Why Do STI Rates Keep Going Up?
Sexually transmitted infections hit record lows earlier in the 21st century. Now, they’re increasing again.
Progress happens incrementally—some might even say slowly. And sometimes, it involves a bit of backpedaling: Transmission rates of sexually transmitted infections are surging, even despite relative improvements to sexual health education in the 21st century.
STIs hit record lows earlier this century, the New York Times pointed out in May; gonorrhea reached an all-time-low transmission rate in 2009, and syphilis was nearly eliminated in the U.S. around 2000. But in 2020—even in spite of the pandemic—the CDC reported 2.4 million cases of chlamydia, gonorrhea, and syphilis (the latter two nearly doubled in prevalence since 2016’s data; rates of chlamydia remained relatively stable). And while finalized data for 2021 hasn’t yet been released, early reports show that rates of STIs are likely to have increased even further.
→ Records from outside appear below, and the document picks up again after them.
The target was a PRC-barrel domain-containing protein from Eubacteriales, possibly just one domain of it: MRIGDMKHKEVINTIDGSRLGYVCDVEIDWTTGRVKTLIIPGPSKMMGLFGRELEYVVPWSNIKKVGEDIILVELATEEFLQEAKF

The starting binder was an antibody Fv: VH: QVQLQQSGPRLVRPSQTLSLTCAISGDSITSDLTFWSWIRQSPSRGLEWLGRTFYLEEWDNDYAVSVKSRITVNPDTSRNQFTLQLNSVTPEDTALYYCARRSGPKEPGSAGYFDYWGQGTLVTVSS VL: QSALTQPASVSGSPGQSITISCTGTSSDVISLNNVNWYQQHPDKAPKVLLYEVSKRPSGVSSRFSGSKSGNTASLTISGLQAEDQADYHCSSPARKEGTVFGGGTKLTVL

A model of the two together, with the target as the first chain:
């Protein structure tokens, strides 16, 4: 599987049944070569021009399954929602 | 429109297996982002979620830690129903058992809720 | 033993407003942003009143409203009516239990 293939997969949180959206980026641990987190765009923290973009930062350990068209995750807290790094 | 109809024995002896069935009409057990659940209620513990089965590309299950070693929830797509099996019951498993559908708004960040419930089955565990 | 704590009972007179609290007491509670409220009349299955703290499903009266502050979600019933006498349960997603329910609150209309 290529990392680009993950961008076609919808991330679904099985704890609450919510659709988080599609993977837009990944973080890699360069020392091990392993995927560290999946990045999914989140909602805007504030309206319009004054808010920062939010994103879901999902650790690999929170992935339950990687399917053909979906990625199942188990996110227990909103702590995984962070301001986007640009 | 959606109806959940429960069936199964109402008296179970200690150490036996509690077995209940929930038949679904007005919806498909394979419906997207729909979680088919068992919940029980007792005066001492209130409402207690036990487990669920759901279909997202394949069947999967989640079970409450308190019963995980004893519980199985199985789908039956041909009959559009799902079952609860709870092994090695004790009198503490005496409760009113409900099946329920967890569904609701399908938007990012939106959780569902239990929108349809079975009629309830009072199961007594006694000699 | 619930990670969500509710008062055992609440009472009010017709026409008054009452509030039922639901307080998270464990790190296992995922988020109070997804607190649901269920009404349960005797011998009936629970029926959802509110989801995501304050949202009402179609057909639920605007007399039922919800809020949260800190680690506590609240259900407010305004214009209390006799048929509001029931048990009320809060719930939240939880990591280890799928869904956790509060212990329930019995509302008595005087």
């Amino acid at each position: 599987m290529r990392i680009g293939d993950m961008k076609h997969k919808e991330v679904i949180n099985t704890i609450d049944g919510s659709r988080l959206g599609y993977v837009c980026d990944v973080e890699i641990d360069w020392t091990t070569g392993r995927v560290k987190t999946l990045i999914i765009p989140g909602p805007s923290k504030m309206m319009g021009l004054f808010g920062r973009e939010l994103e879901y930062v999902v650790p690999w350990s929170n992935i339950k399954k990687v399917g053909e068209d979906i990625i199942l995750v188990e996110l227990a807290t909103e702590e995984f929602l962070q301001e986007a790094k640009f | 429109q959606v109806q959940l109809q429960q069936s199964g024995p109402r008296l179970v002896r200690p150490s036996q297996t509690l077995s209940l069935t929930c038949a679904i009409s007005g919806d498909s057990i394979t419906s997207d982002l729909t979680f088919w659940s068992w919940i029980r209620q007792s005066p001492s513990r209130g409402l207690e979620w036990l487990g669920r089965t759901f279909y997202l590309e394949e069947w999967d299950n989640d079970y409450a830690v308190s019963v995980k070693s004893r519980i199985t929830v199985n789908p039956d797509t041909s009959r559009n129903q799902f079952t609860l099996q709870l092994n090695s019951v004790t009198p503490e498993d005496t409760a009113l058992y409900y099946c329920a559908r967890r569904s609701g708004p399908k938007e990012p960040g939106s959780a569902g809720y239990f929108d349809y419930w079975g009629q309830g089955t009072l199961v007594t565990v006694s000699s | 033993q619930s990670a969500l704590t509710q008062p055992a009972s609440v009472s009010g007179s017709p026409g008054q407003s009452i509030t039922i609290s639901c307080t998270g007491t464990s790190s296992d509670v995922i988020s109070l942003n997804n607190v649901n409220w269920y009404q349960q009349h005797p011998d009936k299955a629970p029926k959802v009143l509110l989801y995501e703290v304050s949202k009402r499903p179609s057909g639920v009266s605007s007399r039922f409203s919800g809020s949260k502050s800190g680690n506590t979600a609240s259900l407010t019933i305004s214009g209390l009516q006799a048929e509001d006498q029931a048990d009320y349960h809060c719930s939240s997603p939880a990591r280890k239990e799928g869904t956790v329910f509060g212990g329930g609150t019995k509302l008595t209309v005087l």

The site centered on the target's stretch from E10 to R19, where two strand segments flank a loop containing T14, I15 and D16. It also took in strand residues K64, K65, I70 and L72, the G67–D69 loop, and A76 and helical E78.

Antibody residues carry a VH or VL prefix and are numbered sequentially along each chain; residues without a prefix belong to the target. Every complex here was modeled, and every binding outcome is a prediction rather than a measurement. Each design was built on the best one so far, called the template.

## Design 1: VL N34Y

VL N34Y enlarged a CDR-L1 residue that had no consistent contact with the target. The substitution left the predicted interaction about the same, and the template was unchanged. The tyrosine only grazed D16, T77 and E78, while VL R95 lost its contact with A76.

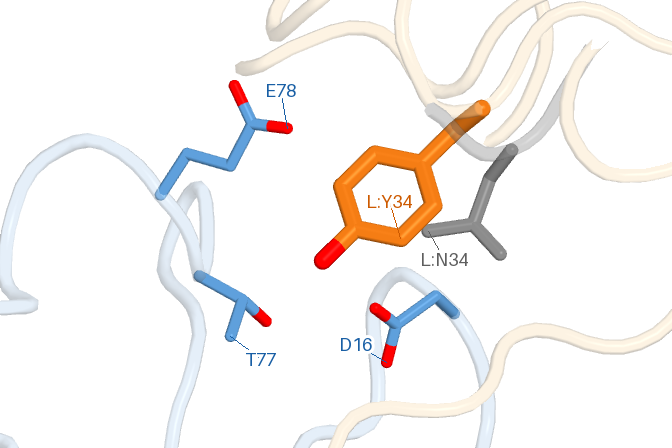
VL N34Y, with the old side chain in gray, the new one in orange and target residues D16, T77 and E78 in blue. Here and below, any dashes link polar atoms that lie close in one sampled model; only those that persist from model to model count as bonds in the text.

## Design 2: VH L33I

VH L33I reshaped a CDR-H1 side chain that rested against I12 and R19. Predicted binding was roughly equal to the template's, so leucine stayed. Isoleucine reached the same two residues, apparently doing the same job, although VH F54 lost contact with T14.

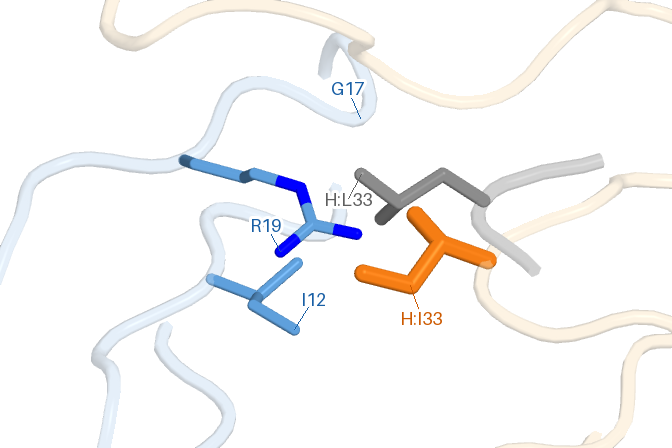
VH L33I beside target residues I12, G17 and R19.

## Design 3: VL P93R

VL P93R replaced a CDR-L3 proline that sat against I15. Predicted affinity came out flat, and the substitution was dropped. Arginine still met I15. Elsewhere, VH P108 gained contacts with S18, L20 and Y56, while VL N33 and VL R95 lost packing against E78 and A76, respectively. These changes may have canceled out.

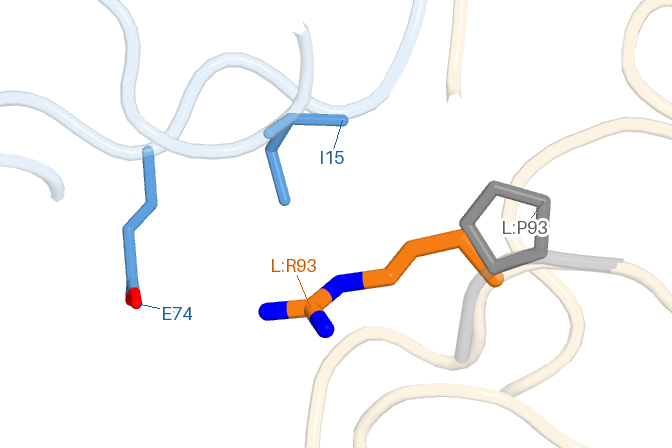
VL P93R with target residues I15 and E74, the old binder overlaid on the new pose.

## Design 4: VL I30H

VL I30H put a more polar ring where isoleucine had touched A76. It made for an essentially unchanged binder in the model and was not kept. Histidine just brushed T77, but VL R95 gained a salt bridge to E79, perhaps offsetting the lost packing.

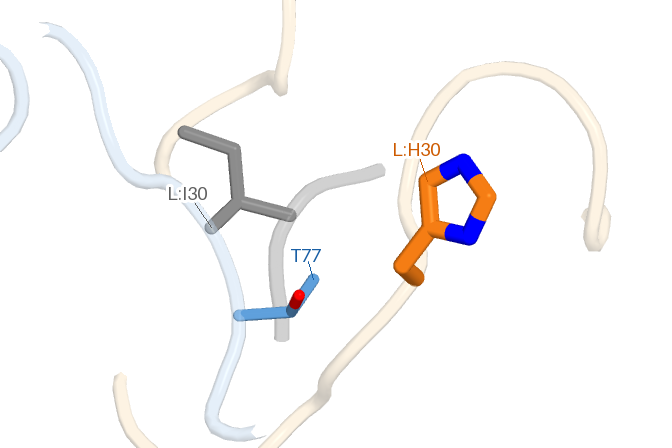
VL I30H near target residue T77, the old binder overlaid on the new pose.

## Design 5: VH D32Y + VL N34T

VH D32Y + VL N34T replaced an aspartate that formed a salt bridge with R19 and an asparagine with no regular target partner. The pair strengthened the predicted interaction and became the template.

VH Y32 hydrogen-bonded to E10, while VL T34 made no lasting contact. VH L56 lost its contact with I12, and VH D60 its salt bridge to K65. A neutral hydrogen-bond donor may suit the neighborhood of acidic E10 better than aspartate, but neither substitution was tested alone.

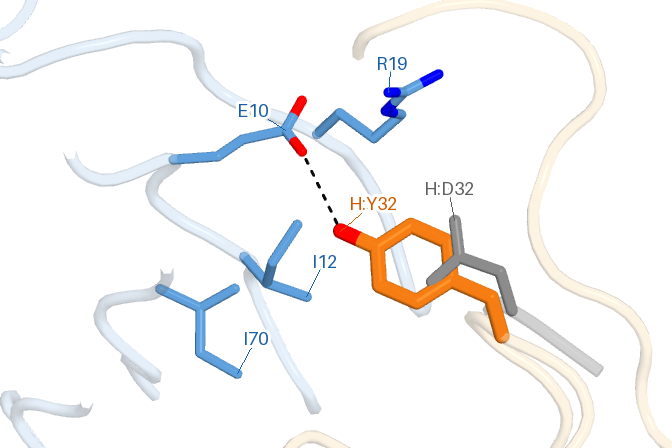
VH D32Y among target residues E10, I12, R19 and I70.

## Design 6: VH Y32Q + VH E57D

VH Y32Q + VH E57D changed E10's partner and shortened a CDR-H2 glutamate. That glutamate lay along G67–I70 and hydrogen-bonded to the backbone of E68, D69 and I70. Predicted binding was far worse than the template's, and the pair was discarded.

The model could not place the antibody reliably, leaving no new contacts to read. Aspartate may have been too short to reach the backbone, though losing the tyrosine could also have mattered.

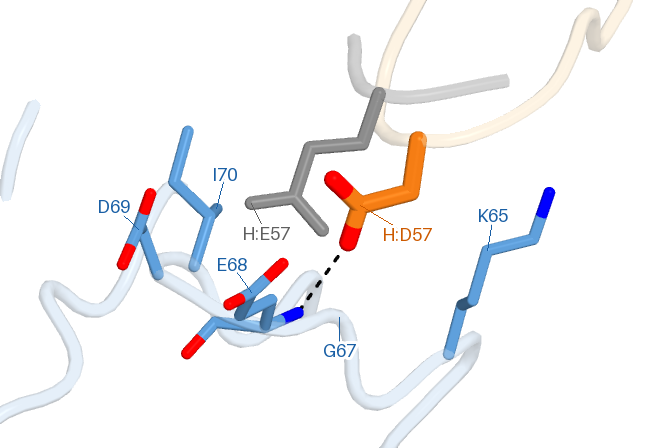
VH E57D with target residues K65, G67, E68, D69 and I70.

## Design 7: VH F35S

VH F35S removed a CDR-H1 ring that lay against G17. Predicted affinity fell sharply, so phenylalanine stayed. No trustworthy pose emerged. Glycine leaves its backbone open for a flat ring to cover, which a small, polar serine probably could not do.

So what’s to blame for the continued spread of STIs in a time when, even if schools may still be lagging when it comes to STIs, information is plentiful and easily accessed online? It’s an issue, it seems, of testing access.
As the NYT points out, STI testing decreased during the pandemic because, well, people just weren’t going to the doctor if they didn’t have to (and not to mention, the pre-vaccine dating landscape generally meant that more people had fewer sexual partners than they might otherwise). And not only that: STI contract tracers were redeployed to focus on Covid.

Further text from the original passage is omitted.